Antônio Augusto de Queiroz (Toninho) explica o fracasso da agenda neoliberal do governo Bolsonaro mesmo com apoio do mercado financeiro

Comissão Senado do Futuro (CSF) realiza audiência pública interativa para debater indicadores para avaliação da atividade legislativa, com a participação de especialistas da Assembleia Legislativa de MG e do Diap, e de professores da UFMG, UnB e UERJ. Em pronunciamento, diretor de documentação do Departamento Intersindical de Assessoria Parlamentar (Diap), Antonio Augusto de Queiroz Foto: Roque de Sá/Agência Senado

Antônio Augusto de Queiroz*

Desde sua posse, o governo Bolsonaro, apesar de ter assumido sem reservas a agenda de mercado para as áreas previdenciária, sindical e trabalhista, foi pouco efetivo na relação com o Congresso e só logrou transformar em norma jurídica com reflexos duradouros sobre os trabalhadores a reforma da previdência (PEC 6/19) e a lei da liberdade econômica (MP 881/19), enquanto que o governo Michel Temer, em período idêntico, foi muito mais efetivo  nas áreas trabalhista e sindical, tendo incorporado ao ordenamento jurídico a lei de terceirização generalizada e a reforma trabalhista, além de também ter avançado no desmonte do Estado, com a  Emenda Constitucional nº 95, que congelou o gasto público e impediu novas despesas com políticas públicas. E, embora não tenha aprovado a sua proposta de reforma da previdência encaminhada ao Congresso ao final de 2016, adiantou o debate e facilitou a aprovação da PEC 6, em 2019. O que houve, afinal, se a correlação de forças para o movimento sindical agora é pior do que no governo anterior?

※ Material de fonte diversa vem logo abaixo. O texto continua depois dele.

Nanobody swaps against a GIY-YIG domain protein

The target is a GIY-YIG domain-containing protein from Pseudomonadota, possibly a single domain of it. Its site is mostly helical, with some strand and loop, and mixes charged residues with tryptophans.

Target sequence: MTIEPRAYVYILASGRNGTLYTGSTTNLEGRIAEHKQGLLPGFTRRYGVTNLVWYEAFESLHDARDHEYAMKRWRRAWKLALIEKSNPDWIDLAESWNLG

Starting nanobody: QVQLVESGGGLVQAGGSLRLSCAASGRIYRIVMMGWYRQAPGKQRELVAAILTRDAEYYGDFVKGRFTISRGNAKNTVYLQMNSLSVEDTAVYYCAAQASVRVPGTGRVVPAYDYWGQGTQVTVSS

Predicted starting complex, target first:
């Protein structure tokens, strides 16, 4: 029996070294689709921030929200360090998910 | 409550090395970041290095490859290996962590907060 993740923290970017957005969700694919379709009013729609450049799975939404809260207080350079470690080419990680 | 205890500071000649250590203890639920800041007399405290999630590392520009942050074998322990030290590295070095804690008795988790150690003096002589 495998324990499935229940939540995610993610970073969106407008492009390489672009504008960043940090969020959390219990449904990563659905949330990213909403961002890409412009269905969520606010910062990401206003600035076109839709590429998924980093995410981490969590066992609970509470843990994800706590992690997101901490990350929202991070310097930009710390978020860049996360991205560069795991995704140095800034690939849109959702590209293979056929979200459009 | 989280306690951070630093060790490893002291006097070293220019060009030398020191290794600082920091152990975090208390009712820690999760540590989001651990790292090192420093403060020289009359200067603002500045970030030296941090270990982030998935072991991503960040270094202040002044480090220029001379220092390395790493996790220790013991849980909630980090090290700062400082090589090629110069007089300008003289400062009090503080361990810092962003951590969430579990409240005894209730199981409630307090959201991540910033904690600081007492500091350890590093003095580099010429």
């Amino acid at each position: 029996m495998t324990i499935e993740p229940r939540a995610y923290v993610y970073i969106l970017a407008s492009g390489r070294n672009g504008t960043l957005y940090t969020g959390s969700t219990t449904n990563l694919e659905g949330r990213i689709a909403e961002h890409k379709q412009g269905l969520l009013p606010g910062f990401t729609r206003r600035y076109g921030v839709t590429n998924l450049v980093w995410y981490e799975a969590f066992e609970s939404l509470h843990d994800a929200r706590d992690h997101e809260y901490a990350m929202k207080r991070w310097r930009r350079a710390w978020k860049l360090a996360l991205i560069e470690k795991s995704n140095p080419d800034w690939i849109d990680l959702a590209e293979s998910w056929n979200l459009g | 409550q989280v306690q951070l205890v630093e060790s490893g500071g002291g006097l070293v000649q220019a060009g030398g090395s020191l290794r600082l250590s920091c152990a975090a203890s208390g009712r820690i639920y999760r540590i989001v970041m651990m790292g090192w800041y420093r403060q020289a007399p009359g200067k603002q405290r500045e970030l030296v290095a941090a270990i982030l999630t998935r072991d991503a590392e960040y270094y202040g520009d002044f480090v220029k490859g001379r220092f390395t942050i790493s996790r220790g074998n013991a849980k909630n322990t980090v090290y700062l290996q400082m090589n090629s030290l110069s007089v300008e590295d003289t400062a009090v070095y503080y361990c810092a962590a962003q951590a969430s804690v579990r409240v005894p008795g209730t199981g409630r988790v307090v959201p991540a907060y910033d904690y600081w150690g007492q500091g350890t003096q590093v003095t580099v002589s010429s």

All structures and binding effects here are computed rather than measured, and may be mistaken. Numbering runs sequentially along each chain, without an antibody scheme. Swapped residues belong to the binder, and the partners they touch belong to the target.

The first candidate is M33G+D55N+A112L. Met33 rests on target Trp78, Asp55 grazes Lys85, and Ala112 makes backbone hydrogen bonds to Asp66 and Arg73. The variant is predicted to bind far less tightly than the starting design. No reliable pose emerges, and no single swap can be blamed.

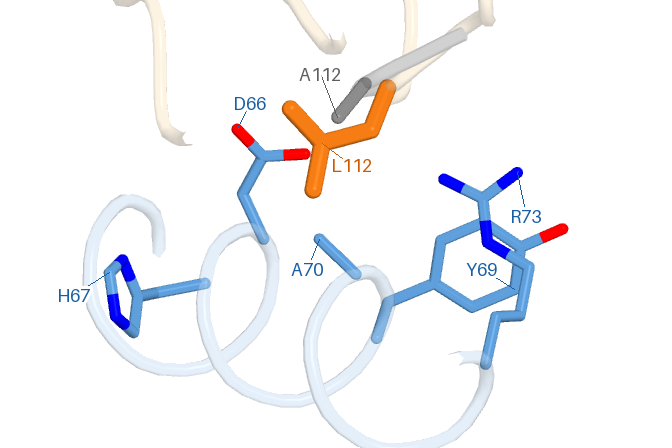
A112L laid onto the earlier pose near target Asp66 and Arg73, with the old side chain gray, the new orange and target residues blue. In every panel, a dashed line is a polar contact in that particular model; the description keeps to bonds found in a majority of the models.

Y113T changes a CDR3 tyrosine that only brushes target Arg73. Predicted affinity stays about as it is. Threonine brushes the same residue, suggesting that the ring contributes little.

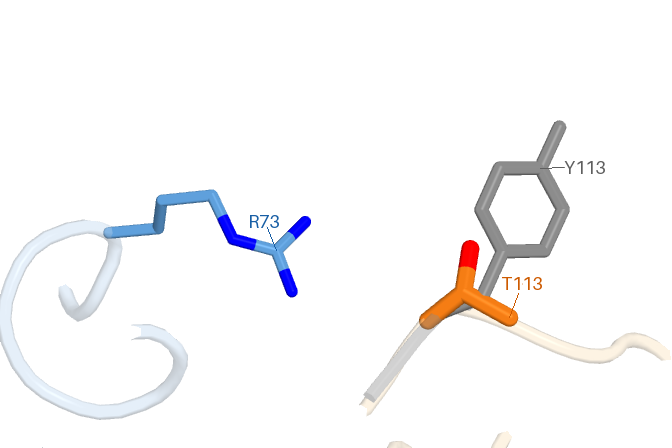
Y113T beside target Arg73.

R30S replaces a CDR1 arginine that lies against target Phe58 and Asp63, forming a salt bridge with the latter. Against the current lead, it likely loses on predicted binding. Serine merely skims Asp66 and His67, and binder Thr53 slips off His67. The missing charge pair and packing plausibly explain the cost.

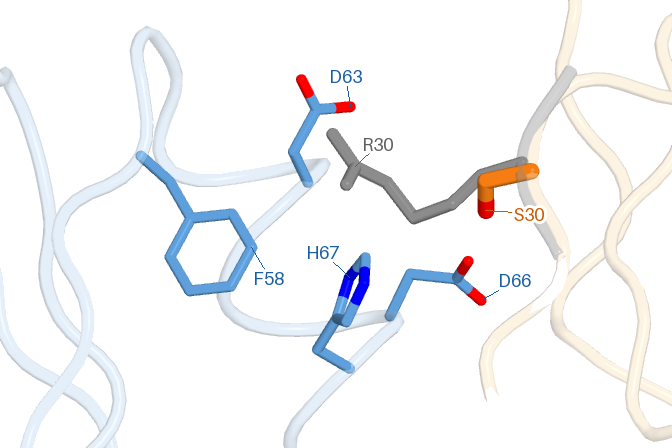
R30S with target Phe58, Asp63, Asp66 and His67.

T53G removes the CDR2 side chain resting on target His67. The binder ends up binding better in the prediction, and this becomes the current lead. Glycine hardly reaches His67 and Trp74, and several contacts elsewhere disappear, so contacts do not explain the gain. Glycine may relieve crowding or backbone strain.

Qual a explicação para esse desempenho baixo na visão do mercado, se o governo atual, recém legitimado pelas urnas, veio mais forte, possui uma agenda mais agressiva, os parlamentares são até mais favoráveis às reformas trabalhistas, sindicais e previdenciárias, e o movimento sindical está mais fragilizado política e financeiramente do que durante o governo anterior?

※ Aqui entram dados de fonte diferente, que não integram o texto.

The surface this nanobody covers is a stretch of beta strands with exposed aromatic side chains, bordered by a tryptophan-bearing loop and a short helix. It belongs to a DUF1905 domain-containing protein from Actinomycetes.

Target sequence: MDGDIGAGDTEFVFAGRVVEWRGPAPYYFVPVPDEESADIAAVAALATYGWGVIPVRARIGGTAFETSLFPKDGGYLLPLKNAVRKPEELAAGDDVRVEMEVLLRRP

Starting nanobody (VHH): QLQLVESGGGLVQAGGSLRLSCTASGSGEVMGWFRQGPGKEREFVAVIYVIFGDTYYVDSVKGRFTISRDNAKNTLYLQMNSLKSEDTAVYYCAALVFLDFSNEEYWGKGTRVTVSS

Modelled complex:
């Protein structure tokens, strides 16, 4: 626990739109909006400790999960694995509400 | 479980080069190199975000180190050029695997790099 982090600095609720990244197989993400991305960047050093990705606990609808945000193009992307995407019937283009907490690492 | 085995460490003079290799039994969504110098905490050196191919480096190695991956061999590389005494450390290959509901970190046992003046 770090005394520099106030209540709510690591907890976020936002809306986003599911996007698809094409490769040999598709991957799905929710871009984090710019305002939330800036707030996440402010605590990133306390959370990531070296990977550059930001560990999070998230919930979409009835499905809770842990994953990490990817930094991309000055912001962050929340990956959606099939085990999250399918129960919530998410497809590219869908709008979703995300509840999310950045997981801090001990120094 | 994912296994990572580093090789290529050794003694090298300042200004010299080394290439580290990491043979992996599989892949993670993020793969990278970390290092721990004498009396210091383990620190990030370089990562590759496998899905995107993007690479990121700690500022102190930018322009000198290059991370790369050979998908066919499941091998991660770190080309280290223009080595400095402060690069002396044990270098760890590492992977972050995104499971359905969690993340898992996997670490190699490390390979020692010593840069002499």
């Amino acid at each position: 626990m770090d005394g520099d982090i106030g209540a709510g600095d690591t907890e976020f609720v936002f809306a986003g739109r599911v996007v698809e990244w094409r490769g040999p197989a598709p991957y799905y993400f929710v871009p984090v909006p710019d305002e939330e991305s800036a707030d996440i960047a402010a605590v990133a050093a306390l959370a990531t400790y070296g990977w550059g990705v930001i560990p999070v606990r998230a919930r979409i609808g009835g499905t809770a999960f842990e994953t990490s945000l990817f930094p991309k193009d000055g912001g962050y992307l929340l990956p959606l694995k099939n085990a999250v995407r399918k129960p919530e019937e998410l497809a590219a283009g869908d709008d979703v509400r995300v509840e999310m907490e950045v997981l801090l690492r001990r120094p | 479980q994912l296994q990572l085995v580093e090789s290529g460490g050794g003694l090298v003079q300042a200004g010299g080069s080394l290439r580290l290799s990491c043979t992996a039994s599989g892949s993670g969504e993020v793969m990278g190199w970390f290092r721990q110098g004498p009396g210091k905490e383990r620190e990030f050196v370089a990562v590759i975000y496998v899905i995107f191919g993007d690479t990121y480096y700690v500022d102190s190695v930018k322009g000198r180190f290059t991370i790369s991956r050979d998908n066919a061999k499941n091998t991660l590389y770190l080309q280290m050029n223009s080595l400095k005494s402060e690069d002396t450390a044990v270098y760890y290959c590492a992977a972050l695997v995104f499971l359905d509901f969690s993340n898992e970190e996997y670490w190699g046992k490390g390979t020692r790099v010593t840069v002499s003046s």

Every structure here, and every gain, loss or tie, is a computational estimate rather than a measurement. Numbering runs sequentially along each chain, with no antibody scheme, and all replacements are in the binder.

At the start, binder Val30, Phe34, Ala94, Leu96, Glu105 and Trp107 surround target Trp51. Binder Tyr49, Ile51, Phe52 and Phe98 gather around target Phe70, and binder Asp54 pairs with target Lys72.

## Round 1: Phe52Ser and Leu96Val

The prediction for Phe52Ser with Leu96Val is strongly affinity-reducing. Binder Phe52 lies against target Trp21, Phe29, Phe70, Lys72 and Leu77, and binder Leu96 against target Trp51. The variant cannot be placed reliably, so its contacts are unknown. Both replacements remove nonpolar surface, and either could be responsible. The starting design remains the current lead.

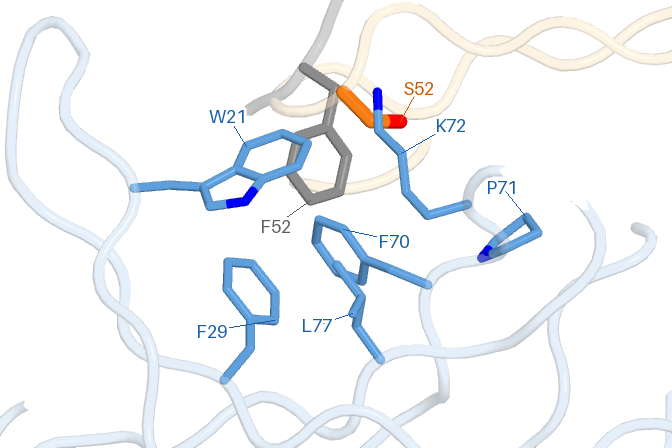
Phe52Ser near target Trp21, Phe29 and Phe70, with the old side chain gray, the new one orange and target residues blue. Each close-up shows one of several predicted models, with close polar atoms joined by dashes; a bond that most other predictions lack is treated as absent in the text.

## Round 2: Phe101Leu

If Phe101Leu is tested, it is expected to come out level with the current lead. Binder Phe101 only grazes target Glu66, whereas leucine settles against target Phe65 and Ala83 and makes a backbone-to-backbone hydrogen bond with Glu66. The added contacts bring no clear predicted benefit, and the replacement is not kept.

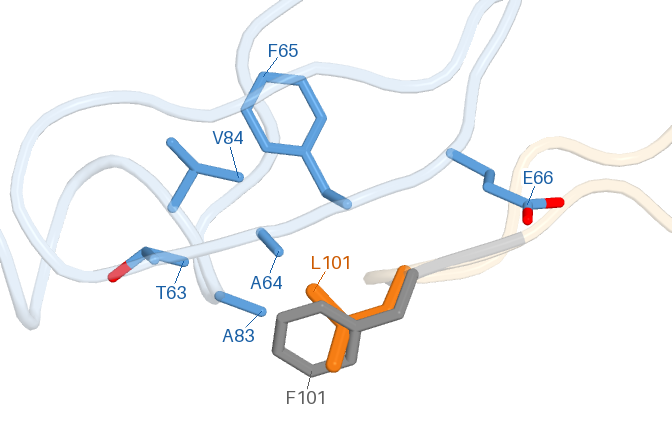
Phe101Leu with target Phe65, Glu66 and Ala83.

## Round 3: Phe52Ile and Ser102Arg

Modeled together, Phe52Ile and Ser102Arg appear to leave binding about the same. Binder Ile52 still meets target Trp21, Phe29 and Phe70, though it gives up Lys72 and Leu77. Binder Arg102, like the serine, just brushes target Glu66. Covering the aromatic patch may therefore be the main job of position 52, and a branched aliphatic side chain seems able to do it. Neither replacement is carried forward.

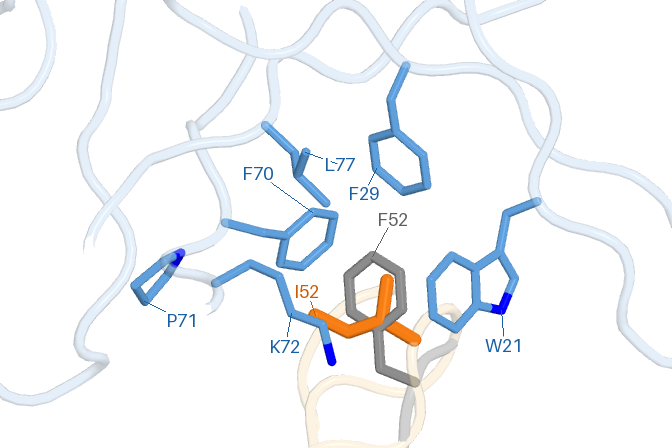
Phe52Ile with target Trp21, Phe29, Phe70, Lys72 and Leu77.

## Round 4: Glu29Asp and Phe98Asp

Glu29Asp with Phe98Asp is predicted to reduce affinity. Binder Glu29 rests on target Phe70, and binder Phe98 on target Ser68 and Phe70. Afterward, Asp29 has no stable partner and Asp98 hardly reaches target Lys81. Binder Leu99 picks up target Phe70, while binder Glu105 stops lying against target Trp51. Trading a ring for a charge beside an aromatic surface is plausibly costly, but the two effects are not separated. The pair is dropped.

Antes de explicar os motivos, é preciso lembrar a ofensiva do governo Bolsonaro na tentativa do desmonte do  Estado, via as Propostas de Emenda à Constituição – PEC nº 186 e 188, ambas de 2019,  dos direitos previdenciários, por meio da  PEC 6/19, da reforma da previdência, e dos direitos sindicais e trabalhistas, por intermédio de pelo menos cinco medidas provisórias.

Das três PECs – nºs 6/2019 (reforma da previdência) e 186/2019 (PEC emergencial) e 188/2019 (PEC do pacto federativo – apenas a primeira, que tratou da reforma da Previdência foi aprovada e promulgada como Emenda à Constituição nº 103, e mesmo assim com modificações relevantes. As outras duas, cuja tramitação teve início no Senado Federal, não evoluíram como esperava o governo, e continuam aguardando deliberação naquela Casa do Congresso. O atraso na deliberação pode ser atribuído, em primeiro lugar, à resistência dos servidores, e, em segundo, ao início da Pandemia do coronavirus, que suspendeu os trabalhos presenciais no Congresso.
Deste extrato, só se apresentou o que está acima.